On observe le plus souvent que les troubles comportementaux du sommeil profond touchent des sujets jeunes. « Près de 17% des enfants sont somnambules, et ils sont 4% à le rester à l’âge adulte » rappelle Isabelle Arnulf. Quant à la narcolepsie, « cette maladie du sujet jeune va persister à l’âge adulte ».
Les troubles du sommeil paradoxal
Mais il existe également des troubles comportementaux du sommeil paradoxal, deuxième axe de recherche de l’équipe d’Isabelle Arnulf.
Comment expliquer qu’il existe des troubles comportementaux pendant cette phase de sommeil si notre corps est musculairement très relâché ?
Parce que « c’est en fait une paralysie active » répond la neurologue. Michel Jouvet avait en effet démontré dans les années 1960 qu’il existait un « verrou » qui inhibait les gestes potentiels du rêveur. « Il avait montré que lorsque l’on faisait sauter le verrou chez les chats, ils vivaient leurs rêves en miaulant, en effectuant leur toilette... Il a fallu plus de 30 ans pour qu’on découvre la même chose chez l’homme, dont le verrou peut être touché par une maladie, provoquant des troubles du comportement en phase de sommeil paradoxal ».
Et chez l’homme cela se traduit non pas par une toilette... mais par des violences en sommeil paradoxal : coups de poing, jurons, exclamations... « Certains patients donnent des conférences fictives, d’autres mangent une soupe sans soupe ou fument une cigarette qui n’existe pas. » Si cela prête à sourire, ces comportements peuvent cependant être dangereux pour le rêveur et la personne qui dort à côté... « Nous avons eu le cas d’une patiente qui rêvait qu’elle cueillait des pommes, et elle a cueilli la tête de son mari ! »
Cette fois, ce sont des troubles qui touchent un public plus âgé (à partir de 50 ans) et essentiellement masculin. Et « dans 80% des cas, ces troubles comportementaux dans le sommeil paradoxal sont les prémices d’une maladie de Parkinson » affirme Isabelle Arnulf.

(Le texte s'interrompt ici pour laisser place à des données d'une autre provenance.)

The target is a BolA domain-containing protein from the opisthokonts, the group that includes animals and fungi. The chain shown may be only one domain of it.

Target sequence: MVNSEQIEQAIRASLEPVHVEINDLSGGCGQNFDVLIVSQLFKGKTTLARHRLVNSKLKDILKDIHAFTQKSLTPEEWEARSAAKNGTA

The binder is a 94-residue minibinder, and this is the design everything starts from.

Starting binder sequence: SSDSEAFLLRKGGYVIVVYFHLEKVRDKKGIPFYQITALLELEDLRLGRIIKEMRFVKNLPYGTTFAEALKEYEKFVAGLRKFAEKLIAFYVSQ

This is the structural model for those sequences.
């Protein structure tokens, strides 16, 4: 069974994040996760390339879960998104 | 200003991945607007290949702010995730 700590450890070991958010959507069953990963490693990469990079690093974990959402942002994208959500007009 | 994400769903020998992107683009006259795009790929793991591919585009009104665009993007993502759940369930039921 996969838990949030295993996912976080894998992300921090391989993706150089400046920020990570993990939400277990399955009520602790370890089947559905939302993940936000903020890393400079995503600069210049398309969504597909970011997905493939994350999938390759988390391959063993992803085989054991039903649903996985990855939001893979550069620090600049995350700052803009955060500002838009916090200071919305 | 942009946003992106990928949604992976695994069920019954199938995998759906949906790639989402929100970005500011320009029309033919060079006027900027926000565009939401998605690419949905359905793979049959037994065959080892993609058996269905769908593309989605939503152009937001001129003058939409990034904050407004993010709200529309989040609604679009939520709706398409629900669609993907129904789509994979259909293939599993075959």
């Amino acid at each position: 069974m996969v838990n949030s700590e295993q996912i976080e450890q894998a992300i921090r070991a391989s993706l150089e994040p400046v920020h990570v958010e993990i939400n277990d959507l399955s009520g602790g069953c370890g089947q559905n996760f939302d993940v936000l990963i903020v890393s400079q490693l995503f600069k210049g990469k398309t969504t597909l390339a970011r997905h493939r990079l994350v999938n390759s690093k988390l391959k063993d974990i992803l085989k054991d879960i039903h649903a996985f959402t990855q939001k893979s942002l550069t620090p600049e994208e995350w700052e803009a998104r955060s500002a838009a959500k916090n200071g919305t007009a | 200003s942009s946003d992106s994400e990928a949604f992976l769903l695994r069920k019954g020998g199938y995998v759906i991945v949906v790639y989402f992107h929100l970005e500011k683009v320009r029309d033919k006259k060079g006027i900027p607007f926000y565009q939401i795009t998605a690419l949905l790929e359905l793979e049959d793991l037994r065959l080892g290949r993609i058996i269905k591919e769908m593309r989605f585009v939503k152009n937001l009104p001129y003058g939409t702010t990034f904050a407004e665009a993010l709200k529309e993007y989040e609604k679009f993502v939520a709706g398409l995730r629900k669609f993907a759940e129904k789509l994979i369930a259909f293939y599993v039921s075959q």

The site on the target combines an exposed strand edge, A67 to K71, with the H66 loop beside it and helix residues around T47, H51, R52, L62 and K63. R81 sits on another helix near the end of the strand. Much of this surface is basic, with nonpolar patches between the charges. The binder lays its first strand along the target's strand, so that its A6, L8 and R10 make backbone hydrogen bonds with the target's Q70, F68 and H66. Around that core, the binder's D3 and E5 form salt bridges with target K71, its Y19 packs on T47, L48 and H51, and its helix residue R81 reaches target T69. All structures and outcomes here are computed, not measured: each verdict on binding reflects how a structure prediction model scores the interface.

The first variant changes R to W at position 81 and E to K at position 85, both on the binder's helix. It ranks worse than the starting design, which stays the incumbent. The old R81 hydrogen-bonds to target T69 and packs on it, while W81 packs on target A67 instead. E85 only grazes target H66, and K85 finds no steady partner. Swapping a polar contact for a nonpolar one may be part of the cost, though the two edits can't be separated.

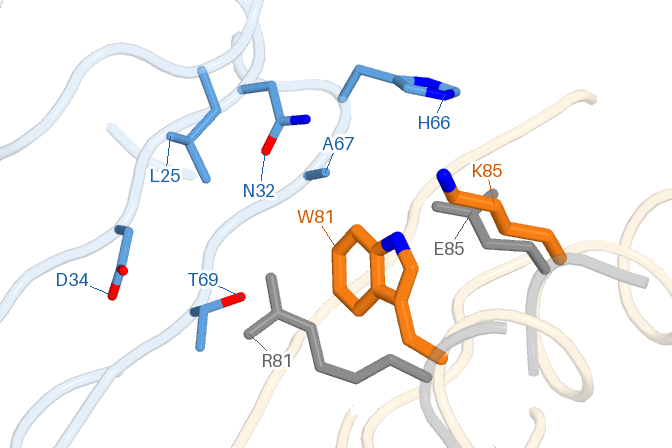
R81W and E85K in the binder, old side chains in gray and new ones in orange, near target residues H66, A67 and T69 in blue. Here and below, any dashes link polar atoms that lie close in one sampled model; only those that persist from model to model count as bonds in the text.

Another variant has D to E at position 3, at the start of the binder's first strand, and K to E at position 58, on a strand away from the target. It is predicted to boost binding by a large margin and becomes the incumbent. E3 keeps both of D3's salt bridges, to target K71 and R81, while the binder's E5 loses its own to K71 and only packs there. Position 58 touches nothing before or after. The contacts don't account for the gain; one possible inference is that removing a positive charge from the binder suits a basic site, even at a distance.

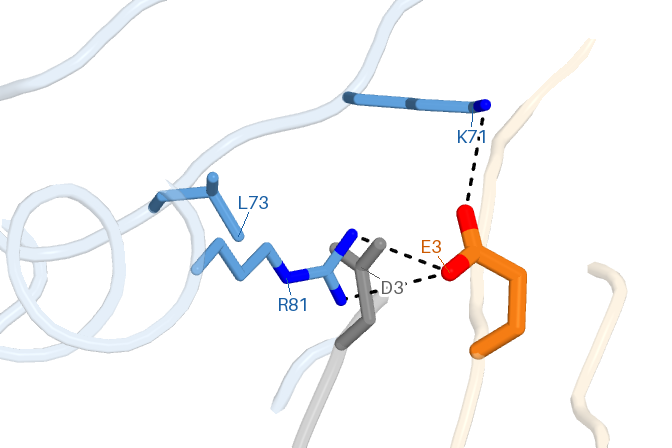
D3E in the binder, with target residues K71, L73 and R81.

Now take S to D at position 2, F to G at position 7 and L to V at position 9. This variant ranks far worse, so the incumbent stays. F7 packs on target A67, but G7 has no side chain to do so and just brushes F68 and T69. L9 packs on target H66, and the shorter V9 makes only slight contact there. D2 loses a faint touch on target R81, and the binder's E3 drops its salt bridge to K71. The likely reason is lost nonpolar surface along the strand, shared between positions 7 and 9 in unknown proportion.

« Cela a été démontré par différentes équipes dans le monde. Cette perte du verrou est la première étape du processus de perte de neurones cérébraux : c’est le signe qu’une neurodégénérescence commence ». C’est aussi le moment de prévenir les cas de Parkinson qui peuvent être identifiés 10 ans avant le déclenchement effectif de la maladie.

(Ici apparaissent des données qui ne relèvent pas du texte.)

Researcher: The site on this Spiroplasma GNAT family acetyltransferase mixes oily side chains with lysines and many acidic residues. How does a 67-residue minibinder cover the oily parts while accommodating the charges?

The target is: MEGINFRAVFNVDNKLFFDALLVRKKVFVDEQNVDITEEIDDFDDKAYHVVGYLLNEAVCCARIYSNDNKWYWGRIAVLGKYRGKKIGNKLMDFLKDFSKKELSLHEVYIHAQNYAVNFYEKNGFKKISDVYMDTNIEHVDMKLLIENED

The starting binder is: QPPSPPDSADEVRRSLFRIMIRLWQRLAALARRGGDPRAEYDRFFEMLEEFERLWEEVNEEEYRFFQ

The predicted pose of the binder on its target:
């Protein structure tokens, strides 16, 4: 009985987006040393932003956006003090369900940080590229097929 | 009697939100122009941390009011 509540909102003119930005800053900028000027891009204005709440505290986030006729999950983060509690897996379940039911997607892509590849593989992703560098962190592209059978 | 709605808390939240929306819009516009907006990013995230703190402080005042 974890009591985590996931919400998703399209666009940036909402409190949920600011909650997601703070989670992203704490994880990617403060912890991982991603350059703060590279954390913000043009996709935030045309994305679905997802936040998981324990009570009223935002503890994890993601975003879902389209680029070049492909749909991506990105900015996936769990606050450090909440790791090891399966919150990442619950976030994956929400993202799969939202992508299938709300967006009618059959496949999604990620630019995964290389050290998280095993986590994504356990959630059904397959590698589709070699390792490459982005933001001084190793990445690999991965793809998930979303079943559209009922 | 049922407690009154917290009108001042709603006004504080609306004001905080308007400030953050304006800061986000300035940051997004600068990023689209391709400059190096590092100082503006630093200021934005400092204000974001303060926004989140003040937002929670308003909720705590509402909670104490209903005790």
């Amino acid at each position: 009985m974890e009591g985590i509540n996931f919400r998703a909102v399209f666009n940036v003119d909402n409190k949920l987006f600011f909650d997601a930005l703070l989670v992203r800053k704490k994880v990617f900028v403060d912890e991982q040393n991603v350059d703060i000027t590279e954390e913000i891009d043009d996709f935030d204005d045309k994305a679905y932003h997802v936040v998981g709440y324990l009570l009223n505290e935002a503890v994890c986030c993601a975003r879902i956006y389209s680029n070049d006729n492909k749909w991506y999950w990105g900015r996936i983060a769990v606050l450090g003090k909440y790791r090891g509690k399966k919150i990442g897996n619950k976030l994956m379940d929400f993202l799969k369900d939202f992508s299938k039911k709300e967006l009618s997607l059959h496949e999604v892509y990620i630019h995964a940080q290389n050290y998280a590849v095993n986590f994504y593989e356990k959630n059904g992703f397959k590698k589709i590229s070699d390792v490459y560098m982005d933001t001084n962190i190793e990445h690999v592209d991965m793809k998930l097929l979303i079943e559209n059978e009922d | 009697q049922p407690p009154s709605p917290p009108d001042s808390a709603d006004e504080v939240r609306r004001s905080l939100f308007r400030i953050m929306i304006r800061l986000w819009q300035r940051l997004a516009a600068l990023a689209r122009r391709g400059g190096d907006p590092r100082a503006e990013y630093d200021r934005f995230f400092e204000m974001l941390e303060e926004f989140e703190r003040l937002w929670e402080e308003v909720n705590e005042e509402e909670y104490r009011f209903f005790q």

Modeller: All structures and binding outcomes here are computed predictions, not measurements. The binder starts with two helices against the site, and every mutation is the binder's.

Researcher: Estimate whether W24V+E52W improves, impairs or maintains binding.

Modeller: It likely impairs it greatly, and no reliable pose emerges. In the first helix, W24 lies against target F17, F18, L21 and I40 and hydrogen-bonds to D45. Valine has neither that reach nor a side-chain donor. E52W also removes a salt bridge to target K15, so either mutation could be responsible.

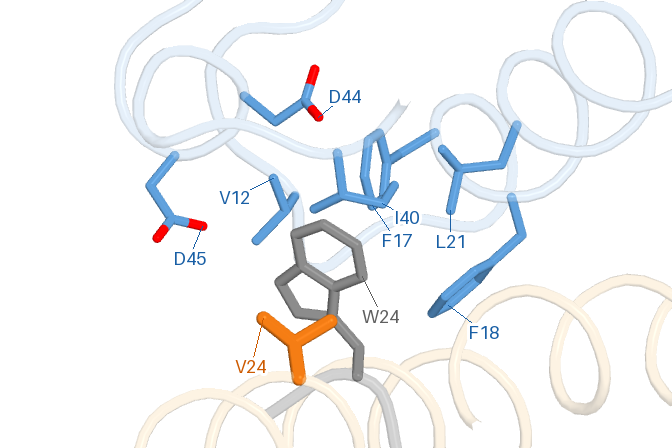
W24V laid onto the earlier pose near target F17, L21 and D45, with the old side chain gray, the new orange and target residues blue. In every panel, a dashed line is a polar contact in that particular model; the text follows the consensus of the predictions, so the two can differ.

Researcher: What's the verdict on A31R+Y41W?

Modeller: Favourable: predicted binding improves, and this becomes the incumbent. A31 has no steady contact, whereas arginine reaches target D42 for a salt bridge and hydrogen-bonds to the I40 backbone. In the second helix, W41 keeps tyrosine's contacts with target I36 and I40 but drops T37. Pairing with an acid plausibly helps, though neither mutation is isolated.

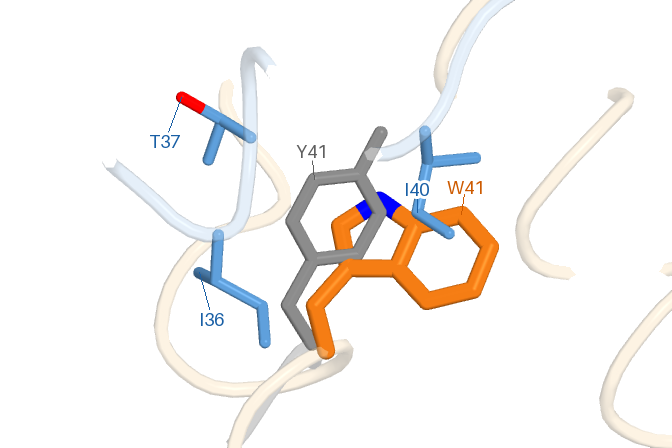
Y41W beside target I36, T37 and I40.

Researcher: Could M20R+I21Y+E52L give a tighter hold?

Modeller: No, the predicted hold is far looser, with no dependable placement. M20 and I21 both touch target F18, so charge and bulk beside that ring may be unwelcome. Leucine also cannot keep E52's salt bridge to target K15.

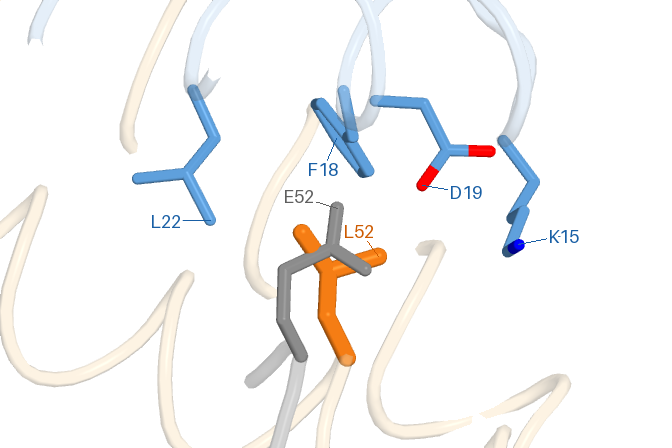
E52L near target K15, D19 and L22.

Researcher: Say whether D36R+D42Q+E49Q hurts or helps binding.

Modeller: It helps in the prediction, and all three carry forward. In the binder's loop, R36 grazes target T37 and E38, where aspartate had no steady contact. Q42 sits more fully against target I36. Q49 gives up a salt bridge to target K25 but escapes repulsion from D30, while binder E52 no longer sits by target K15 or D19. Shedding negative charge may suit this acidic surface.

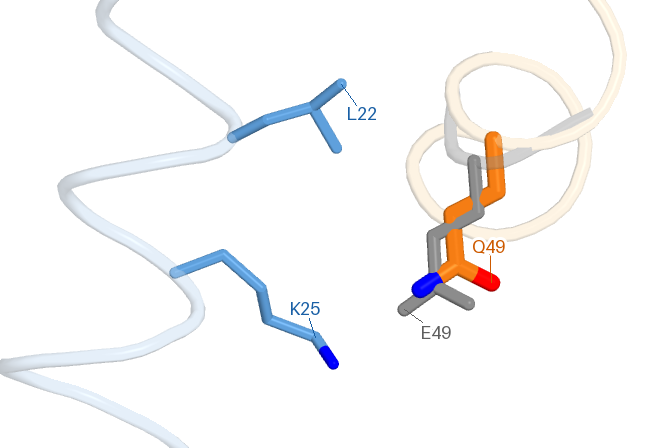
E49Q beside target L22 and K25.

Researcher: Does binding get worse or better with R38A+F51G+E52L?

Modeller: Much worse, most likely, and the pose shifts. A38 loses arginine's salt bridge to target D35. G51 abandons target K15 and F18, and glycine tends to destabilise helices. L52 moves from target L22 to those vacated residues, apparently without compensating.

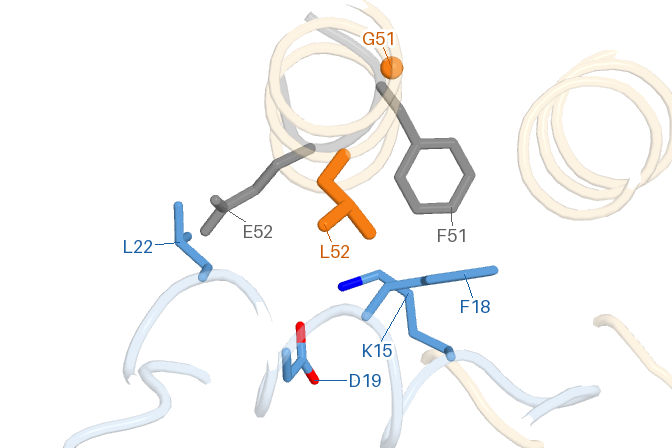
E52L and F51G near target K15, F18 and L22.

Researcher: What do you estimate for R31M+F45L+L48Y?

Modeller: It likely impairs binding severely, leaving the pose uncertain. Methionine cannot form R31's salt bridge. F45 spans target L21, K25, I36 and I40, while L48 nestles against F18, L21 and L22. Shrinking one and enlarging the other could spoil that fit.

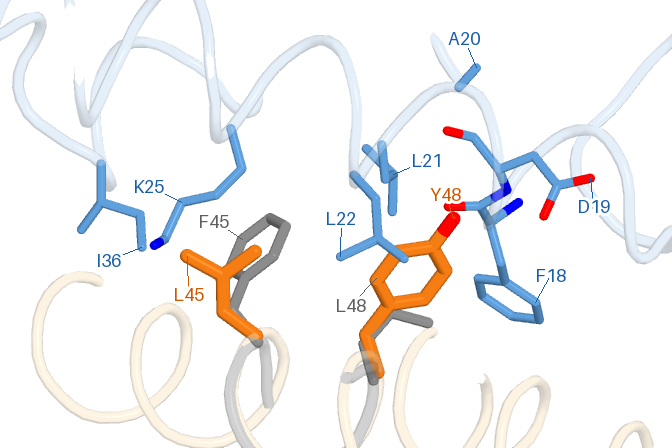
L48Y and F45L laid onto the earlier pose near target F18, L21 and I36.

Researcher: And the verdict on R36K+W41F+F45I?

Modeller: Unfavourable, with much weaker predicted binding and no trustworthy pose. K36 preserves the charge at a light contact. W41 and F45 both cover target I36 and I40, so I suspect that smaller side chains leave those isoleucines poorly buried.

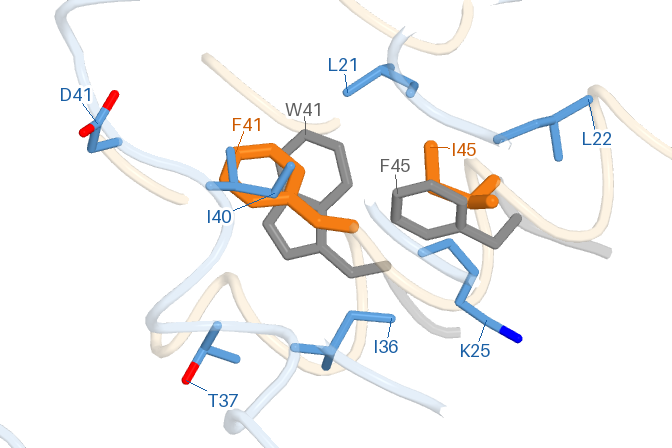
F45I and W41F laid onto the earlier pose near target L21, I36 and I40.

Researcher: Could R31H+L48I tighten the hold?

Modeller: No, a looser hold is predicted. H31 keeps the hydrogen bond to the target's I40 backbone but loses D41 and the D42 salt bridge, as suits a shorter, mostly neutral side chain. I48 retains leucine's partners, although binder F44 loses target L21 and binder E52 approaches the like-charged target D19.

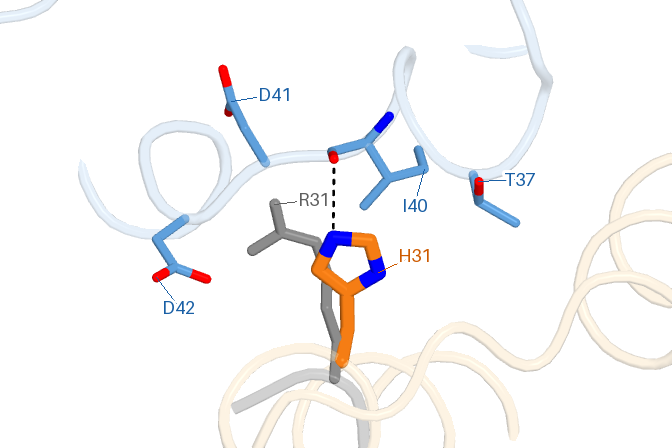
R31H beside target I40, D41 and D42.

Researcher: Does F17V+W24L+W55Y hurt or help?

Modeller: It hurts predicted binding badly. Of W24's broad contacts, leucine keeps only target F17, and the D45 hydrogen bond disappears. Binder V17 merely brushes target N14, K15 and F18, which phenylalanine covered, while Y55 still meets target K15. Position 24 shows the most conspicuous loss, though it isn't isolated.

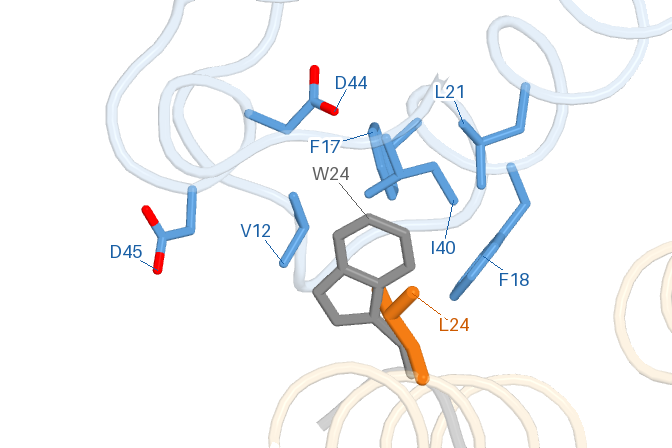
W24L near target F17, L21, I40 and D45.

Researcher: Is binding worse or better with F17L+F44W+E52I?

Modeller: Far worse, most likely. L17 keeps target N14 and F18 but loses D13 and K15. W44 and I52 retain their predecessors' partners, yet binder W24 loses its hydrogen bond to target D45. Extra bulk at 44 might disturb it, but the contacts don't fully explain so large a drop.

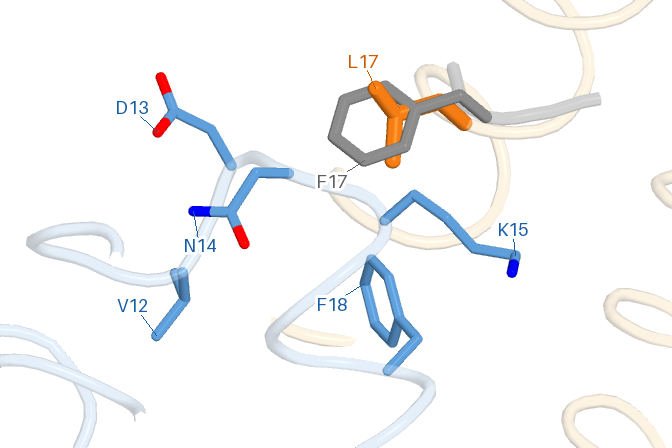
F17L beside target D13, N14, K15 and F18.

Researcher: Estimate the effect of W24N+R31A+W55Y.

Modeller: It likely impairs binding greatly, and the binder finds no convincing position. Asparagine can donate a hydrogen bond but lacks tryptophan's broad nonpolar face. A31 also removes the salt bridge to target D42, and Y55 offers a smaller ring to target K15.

« Cela nous permet de travailler sur les produits potentiels qui peuvent abîmer les cellules. Il peut s’agir d’un mauvais gène, auquel cas cela sera très difficile à traiter. En revanche, s’il s’agit d’un produit environnemental, lesquels sont actuellement soupçonnés comme des pesticides, l’usage de la soudure, ou encore le corossol fruit très consommé dans les Antilles, nous pourrons agir en amont ».

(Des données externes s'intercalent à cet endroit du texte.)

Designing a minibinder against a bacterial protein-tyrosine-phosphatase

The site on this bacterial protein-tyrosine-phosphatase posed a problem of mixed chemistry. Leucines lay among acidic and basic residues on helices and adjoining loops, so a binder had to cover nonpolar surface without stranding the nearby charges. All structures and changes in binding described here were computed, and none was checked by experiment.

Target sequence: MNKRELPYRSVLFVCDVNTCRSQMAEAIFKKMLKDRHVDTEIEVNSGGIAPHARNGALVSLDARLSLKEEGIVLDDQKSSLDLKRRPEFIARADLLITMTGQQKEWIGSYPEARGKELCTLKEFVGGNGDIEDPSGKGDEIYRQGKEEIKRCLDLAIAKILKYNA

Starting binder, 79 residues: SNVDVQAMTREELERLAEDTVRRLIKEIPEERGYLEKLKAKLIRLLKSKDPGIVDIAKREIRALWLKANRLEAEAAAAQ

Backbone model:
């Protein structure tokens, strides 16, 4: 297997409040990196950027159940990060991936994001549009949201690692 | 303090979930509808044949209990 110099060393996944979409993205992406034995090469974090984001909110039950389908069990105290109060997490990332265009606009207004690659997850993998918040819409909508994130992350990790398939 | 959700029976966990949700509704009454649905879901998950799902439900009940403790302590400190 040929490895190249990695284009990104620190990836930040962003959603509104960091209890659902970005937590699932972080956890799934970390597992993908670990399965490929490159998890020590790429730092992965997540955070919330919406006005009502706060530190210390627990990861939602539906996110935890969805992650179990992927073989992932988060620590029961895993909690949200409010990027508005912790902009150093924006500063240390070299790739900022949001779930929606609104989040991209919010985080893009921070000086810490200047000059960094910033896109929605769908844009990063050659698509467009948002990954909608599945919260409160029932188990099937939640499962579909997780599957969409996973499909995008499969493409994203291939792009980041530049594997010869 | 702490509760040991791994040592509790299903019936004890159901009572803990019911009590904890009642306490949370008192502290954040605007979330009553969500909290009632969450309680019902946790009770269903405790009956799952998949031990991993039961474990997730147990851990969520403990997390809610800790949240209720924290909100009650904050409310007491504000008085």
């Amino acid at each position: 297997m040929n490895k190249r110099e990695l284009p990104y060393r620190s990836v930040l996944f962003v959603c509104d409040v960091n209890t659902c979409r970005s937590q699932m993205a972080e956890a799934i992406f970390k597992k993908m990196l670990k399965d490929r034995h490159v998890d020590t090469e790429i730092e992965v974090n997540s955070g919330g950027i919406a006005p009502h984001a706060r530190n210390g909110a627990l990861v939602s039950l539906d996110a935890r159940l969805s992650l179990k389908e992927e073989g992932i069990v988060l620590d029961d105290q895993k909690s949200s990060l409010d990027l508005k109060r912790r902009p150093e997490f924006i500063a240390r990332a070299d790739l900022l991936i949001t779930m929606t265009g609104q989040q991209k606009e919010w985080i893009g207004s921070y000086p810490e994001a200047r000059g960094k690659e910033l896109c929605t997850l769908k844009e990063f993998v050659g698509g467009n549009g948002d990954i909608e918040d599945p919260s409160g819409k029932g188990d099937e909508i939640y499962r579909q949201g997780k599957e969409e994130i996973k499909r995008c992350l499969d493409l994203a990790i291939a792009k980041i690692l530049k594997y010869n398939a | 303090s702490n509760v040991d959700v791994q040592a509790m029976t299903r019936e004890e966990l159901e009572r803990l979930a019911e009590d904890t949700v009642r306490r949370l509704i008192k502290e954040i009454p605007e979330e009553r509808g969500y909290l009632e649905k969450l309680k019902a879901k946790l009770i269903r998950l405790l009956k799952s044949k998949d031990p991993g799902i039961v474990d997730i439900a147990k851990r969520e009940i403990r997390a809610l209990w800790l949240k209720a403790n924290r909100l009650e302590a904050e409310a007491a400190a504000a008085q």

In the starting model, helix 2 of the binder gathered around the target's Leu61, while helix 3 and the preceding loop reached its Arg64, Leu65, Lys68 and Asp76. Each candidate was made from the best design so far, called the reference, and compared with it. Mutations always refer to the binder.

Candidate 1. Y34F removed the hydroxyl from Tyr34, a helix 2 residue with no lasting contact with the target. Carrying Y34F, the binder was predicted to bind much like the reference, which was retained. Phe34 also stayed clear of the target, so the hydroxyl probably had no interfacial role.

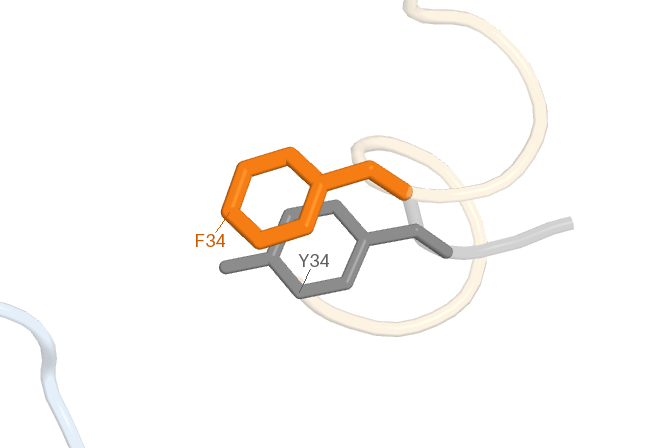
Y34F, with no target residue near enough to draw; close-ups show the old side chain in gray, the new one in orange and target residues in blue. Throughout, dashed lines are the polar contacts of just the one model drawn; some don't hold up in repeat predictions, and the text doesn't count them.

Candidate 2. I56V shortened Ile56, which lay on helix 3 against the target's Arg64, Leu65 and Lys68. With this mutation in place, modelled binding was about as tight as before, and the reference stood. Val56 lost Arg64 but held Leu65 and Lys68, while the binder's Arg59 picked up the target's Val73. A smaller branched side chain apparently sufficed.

Les travaux d’Isabelle Arnulf et de son équipe sont aujourd’hui récompensés conjointement avec ceux du professeur Medhi Tafti à Lausanne par le prix 2012 de la fondation NRJ. Un prix qui va lui permettre de mettre en œuvre plusieurs projets : dont la poursuite d’une étude de cohorte sur une cinquantaine de patients, l’investissement dans l’achat de caméras centrées sur le visage pendant la nuit, pour observer les émotions qui transparaissent pendant le sommeil et comment elles sont gérées. « Nous allons aussi travailler sur la fonction consolidatrice du sommeil. Car actuellement, nous ne savons pas si c’est le repos qui permet de mieux retenir des informations ou si une partie du cerveau travaille pendant cette période ».
Isabelle Arnulf est neurologue, chercheur à l'INSERM, unité 975 à l'Institut du cerveau et de la moelle épinière, et dirige l'unité des pathologies du sommeil à l’hôpital de la Pitié-Salpêtrière à Paris.
Le professeur Tafti, colauréat du Prix de la Fondation NRJ2012 avec Isabelle Arnulf est professeur à l’Université de Lausanne et codirecteur du Centre de recherches et d’investigation sur le sommeil, il étudie les causes neurobiologiques de la narcolepsie.